Klaus Ensslen (München)


Joanne Hollows, Peter Hutchings, Mark Jancovich (Hg.) (2000): The Film Studies Reader. London: Arnold.

Christine Gledhill, Linda Williams (Hg.) (2000): Reinventing Film Studies. London: Arnold.


Mit diesen beiden Titeln sind zwei sehr reichhaltige und abwechslungsreiche Aufsatzsammlungen zum Bereich der Filmstudien erschienen, die auf eindrucksvolle Weise theoretische Überlegungen mit gezielten Einzelfallstudien verbinden und erneut zeigen, daß gerade filmanalytischen Arbeiten immer wieder die Zusammenführung grundsätzlicher und von der intensiven Wahrnehmung einzelner Filmtexte abgeleiteter Einsichten gelingt – eine fruchtbare Konvergenz von Theorie und Kommunikationspraxis, die das Feld der Filmstudien in den letzten Dekaden auch für die Literatur-; und Kulturwissenschaft so eminent anregend gemacht hat.

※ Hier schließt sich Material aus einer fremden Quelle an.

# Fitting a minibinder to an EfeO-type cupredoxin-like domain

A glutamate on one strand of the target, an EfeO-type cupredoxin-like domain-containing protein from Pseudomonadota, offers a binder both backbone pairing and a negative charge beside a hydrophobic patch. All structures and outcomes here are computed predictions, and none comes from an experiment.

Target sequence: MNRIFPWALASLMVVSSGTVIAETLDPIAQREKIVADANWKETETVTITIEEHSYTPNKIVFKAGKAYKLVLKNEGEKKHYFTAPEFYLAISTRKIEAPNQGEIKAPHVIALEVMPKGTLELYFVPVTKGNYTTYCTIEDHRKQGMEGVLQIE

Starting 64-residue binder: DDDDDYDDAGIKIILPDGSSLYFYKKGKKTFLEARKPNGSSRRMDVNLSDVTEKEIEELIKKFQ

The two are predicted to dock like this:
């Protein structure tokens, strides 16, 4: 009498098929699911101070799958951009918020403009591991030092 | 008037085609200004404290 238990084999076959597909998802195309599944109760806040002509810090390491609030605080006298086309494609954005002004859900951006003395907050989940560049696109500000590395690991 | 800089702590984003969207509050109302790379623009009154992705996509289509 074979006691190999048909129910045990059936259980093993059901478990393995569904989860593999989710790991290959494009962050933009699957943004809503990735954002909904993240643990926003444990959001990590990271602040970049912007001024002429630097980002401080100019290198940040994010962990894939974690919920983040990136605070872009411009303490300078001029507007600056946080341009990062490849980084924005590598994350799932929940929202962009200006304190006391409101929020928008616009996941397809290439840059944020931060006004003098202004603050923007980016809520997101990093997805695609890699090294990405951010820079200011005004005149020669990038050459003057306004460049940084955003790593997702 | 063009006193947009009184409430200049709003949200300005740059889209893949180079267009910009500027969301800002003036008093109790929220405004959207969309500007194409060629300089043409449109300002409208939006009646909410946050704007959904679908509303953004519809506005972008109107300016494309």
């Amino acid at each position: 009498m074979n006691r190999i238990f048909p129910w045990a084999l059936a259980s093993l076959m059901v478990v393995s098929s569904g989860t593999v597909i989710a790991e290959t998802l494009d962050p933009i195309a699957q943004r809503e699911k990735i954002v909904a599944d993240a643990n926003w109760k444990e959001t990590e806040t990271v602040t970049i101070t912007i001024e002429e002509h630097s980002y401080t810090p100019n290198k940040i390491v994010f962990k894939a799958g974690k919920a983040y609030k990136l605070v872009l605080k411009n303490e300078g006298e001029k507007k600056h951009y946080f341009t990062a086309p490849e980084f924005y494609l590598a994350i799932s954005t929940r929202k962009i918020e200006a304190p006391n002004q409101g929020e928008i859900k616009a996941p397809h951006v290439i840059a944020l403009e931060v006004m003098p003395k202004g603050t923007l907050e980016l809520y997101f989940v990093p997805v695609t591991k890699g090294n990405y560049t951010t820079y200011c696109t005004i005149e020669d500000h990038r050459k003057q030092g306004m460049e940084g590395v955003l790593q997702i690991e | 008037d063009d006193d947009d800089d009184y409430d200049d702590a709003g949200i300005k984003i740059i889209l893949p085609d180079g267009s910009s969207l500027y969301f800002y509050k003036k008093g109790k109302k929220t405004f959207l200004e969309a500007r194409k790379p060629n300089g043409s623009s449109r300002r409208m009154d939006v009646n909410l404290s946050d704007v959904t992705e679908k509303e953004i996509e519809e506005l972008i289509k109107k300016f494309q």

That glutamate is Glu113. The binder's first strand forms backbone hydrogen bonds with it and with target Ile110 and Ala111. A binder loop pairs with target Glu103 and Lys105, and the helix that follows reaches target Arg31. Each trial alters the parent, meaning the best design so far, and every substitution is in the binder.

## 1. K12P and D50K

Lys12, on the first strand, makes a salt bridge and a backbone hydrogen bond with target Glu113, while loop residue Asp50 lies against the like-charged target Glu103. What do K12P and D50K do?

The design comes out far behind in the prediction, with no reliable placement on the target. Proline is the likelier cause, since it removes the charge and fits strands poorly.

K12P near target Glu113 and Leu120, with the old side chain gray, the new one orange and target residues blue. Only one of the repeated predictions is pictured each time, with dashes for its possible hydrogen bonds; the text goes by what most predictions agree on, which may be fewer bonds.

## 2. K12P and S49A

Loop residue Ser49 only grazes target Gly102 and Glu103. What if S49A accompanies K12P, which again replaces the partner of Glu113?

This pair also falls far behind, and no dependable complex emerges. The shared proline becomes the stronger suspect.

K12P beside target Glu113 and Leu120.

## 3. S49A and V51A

The Film Studies Reader geht dabei systematischer und flächendeckender vor, wenn in insgesamt neun Abschnitten ein weiter Bogen gespannt wird von Theorien zur Politökonomie und Massenkultur über Auteur-Konzepte, Genre-Theorie und Star-Studien bis zu integrierenden Ansätzen einer historischen Filmpoetik und den Berührungsflächen konkurrierender Theorien wie Marxismus, Psychoanalyse, Feminismus und den Postulaten von Rasse und Gender als interesseleitenden Differenzmerkmalen. Reinventing Film Studies wählt eine andere Argumentationsstruktur mit nur fünf Unterteilungen, die mit einem genialisch unprätenziösen Abschnitt zu "Wirklich nützlichen Theorien" einsetzen und über "Film als Massenkultur", "Fragen einer Ästhetik" und der "Rückbesinnung auf Geschichte" schließlich in die Erörterung von "Kino im Zeitalter globaler Multimedia" mündet und damit den Blick auch über das kinozentrierte 20. Jahrhundert hinaus öffnet. Beide Sammlungen eröffnen ihre strukturgebenden Abschnitte mit zusammenfassenden Einleitungen der Herausgeber, etwas ausführlicher in The Film Studies Reader, komprimiert und wirkungsvoll pointiert in Reinventing Film Studies. Den 23 ausführlicheren und bis auf eine Ausnahme alle für diese Veröffentlichung geschriebenen Aufsätzen des letzteren Bandes stehen im Reader doppelt so viele kompaktere Beiträge gegenüber, die ausnahmslos schon vorher in Büchern oder Zeitschriften erschienen waren und fast alle in gekürzter Form in die Sammlung Eingang fanden.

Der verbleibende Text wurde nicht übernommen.